*** Opening INFORMATION PROVIDED ***

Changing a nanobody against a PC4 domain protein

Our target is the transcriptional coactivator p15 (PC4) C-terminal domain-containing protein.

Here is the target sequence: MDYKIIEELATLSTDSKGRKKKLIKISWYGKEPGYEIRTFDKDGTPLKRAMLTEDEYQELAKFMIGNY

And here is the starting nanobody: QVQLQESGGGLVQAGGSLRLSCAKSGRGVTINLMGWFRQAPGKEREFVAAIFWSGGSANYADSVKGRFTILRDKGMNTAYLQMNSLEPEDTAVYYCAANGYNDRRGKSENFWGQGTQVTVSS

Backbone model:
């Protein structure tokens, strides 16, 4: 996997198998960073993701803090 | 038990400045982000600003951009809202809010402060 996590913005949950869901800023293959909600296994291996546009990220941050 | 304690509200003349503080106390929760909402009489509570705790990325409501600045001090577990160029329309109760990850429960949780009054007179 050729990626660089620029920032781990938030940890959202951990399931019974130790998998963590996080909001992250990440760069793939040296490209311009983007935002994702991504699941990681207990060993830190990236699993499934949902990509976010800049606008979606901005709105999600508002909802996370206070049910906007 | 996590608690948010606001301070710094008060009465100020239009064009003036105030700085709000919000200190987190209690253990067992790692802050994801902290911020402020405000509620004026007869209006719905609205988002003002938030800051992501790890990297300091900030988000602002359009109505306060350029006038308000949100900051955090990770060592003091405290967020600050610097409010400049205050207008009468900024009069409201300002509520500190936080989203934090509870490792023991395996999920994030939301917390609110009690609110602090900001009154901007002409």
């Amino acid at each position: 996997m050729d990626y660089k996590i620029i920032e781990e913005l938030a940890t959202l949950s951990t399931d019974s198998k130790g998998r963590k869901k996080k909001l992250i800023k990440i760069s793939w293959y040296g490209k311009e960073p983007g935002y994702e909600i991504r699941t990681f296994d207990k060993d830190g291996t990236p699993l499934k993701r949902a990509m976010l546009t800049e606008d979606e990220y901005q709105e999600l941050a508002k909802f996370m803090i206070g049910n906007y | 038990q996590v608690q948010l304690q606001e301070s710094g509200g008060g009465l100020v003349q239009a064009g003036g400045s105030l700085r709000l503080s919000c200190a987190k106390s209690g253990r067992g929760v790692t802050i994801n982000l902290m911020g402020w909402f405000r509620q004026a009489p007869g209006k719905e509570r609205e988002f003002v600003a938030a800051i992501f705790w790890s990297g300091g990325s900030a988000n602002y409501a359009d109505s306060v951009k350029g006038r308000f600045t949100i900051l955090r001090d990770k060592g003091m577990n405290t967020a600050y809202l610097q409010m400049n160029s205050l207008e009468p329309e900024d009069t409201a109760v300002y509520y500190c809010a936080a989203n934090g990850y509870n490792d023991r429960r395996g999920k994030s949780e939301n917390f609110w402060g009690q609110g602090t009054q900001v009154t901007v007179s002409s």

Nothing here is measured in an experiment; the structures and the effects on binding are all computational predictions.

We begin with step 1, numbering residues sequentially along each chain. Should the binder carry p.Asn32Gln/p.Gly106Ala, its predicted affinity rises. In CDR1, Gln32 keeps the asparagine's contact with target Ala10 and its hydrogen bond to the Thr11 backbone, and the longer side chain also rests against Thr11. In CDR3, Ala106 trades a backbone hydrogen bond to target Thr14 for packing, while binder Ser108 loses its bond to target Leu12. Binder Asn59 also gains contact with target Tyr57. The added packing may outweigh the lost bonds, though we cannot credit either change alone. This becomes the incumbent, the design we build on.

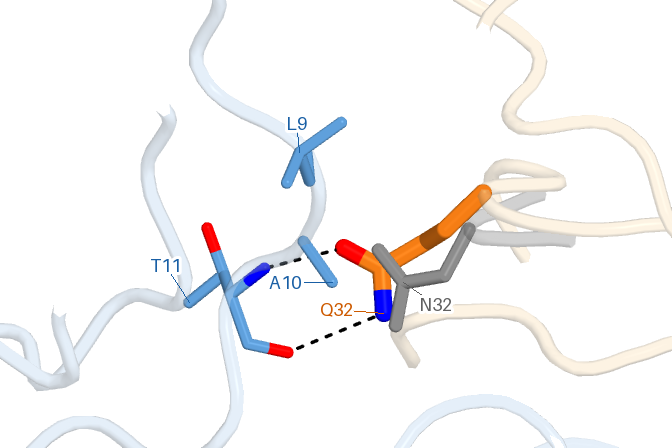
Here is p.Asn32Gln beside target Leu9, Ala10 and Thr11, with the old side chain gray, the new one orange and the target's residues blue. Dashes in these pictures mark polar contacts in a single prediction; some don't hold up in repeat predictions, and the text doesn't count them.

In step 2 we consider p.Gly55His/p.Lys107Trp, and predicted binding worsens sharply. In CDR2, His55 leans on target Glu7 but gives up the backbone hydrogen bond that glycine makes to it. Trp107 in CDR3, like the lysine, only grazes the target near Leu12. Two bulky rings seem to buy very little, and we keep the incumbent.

*** Closing INFORMATION PROVIDED ***
*** Opening INFORMATION PROVIDED ***

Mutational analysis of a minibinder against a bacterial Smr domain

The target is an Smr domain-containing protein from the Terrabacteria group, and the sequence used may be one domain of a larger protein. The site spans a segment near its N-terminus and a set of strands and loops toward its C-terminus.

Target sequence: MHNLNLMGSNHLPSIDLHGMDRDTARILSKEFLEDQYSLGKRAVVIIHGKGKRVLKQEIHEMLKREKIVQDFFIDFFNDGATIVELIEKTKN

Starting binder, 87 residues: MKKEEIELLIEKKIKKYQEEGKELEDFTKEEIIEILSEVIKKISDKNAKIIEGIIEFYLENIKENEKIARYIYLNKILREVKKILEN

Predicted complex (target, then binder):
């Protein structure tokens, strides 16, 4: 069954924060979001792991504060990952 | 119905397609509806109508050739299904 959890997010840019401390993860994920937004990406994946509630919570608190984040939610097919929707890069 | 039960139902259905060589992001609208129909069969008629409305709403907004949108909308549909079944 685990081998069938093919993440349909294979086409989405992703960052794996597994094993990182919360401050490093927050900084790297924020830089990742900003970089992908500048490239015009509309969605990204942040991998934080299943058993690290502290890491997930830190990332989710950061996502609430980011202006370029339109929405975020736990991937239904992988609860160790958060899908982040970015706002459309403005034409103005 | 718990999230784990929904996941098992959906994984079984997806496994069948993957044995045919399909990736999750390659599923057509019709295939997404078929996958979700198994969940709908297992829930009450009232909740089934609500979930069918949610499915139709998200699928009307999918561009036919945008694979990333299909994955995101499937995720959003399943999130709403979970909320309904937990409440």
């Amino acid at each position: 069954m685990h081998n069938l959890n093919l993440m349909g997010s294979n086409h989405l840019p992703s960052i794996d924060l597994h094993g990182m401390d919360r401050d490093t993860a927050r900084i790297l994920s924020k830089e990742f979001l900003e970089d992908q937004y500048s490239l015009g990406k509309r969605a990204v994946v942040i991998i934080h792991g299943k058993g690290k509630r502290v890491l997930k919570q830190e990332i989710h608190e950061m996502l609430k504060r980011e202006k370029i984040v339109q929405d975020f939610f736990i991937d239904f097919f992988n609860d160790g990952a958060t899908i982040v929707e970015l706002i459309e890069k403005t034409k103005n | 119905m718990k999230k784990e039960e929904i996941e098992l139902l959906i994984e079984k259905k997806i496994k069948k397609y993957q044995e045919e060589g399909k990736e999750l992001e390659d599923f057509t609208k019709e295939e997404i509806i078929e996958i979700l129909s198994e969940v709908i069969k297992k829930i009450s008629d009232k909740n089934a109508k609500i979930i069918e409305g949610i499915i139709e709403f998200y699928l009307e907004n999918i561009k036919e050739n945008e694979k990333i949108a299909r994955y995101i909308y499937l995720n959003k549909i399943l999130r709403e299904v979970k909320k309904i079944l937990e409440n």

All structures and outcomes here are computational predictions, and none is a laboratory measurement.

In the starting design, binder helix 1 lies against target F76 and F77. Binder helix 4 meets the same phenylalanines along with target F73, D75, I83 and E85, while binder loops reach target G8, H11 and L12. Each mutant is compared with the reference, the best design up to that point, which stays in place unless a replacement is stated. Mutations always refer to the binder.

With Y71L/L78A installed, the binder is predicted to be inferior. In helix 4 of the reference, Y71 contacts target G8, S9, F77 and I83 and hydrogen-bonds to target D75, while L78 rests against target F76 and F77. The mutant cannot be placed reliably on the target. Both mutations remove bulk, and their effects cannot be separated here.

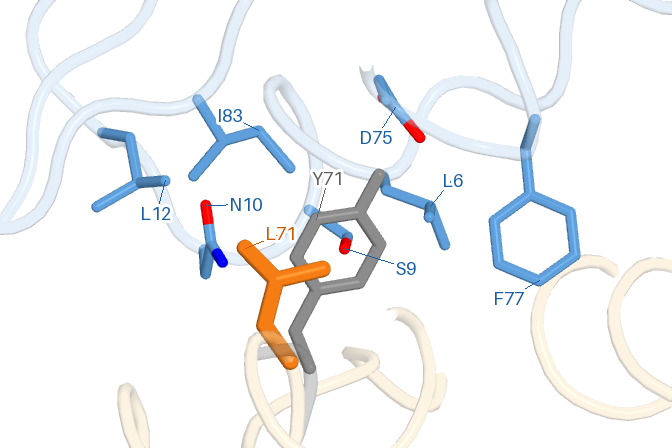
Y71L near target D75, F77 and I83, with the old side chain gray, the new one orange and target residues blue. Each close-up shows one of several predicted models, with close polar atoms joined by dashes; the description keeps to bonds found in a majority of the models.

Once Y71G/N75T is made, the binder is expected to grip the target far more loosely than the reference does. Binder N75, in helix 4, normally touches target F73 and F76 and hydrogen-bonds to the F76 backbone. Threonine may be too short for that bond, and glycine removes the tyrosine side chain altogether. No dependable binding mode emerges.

*** Closing INFORMATION PROVIDED ***
*** Opening INFORMATION PROVIDED ***

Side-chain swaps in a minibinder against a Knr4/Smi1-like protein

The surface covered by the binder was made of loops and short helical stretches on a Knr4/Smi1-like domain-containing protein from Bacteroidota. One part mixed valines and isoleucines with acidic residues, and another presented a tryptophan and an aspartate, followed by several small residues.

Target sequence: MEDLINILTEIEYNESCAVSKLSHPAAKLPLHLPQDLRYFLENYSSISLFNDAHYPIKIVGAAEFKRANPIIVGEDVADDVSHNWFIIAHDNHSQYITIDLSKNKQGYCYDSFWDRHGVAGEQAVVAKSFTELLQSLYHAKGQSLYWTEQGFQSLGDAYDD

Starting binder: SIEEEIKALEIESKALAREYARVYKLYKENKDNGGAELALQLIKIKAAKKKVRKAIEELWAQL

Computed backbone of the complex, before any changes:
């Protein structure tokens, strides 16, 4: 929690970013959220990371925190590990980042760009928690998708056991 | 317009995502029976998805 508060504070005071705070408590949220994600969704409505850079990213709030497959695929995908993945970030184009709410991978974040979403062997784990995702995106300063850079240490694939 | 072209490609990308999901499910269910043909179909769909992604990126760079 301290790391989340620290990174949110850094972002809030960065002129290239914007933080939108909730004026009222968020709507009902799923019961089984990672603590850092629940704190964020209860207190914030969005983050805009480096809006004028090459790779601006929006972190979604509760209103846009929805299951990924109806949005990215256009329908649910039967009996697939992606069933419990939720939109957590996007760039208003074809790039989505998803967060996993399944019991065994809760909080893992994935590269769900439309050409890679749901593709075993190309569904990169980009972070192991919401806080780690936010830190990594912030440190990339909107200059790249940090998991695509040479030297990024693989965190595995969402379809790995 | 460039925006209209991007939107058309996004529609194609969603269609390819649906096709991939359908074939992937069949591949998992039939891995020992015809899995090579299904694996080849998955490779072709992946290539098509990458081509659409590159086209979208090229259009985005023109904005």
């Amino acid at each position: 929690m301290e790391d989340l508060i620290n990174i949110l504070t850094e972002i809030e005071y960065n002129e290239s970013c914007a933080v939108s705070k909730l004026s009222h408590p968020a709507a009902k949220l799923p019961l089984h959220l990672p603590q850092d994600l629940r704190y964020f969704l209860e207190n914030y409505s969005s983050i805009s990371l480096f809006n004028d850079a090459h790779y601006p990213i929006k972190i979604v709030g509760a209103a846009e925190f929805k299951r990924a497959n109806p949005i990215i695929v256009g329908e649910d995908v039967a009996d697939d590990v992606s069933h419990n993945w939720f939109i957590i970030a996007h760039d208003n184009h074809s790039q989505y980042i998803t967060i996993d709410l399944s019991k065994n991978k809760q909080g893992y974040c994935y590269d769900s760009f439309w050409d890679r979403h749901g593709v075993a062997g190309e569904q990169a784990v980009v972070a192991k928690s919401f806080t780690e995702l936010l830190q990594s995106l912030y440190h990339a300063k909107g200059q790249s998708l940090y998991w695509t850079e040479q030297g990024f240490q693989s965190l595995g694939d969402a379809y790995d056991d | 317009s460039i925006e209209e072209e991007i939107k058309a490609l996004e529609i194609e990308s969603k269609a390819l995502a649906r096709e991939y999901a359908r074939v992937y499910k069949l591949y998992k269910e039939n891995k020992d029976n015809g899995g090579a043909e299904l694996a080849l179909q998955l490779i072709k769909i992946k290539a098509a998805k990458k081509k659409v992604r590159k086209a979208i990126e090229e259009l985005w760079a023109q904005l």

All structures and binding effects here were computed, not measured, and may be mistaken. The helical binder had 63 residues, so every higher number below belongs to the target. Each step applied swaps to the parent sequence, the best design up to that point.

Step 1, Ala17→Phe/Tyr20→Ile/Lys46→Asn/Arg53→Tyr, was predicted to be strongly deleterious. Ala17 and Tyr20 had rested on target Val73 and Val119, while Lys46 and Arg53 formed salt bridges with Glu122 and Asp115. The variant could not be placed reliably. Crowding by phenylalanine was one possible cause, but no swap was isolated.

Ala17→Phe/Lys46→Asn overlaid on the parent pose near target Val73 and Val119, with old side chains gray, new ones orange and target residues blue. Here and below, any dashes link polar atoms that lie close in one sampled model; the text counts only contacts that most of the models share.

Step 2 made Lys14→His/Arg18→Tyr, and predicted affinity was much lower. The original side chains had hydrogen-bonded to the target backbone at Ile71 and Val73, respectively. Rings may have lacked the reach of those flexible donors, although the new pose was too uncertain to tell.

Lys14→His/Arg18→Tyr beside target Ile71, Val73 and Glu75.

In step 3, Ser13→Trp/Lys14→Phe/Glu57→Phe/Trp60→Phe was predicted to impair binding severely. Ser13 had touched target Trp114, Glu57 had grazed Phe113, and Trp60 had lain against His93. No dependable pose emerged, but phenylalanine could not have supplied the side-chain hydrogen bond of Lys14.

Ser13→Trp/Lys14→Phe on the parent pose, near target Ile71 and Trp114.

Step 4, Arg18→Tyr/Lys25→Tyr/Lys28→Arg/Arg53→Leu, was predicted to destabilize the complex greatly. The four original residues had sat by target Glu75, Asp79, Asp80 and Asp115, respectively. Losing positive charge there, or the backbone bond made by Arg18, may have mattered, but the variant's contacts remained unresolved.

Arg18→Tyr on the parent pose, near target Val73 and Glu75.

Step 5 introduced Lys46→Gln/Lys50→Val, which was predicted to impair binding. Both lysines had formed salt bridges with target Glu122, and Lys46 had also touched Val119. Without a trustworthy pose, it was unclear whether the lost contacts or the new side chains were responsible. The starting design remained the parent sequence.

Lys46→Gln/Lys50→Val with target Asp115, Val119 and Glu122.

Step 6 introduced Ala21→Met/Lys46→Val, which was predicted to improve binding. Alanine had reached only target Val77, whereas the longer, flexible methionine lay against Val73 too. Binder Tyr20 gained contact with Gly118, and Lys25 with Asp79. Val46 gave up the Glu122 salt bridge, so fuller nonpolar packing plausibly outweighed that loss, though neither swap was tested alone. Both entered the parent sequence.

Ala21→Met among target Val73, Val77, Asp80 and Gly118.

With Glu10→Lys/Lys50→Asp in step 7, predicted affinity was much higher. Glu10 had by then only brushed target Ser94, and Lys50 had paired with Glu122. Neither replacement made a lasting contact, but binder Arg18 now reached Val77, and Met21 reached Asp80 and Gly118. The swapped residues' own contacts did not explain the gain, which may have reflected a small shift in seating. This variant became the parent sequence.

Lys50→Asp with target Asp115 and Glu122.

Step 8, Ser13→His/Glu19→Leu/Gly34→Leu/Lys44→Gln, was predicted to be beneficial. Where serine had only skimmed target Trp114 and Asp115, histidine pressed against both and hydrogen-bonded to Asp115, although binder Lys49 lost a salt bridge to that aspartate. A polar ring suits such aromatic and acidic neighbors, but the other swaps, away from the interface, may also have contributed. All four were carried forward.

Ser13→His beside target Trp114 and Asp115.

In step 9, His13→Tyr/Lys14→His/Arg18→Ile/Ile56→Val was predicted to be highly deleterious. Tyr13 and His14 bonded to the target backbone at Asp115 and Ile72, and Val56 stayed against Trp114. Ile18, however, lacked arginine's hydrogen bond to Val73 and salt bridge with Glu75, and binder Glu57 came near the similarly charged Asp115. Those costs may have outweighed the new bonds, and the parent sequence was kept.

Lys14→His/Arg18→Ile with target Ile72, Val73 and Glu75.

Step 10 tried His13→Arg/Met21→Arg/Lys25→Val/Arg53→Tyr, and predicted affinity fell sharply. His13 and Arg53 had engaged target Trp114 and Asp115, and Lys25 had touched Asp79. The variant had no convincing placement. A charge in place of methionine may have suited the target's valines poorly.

*** Closing INFORMATION PROVIDED ***

**WHAT TO WORK ON**
Show the lines of the records that contain the word "packing".

**SOLUTION TO THIS PROBLEM**
We begin with step 1, numbering residues sequentially along each chain. Should the binder carry p.Asn32Gln/p.Gly106Ala, its predicted affinity rises. In CDR1, Gln32 keeps the asparagine's contact with target Ala10 and its hydrogen bond to the Thr11 backbone, and the longer side chain also rests against Thr11. In CDR3, Ala106 trades a backbone hydrogen bond to target Thr14 for packing, while binder Ser108 loses its bond to target Leu12. Binder Asn59 also gains contact with target Tyr57. The added packing may outweigh the lost bonds, though we cannot credit either change alone. This becomes the incumbent, the design we build on.
Step 6 introduced Ala21→Met/Lys46→Val, which was predicted to improve binding. Alanine had reached only target Val77, whereas the longer, flexible methionine lay against Val73 too. Binder Tyr20 gained contact with Gly118, and Lys25 with Asp79. Val46 gave up the Glu122 salt bridge, so fuller nonpolar packing plausibly outweighed that loss, though neither swap was tested alone. Both entered the parent sequence.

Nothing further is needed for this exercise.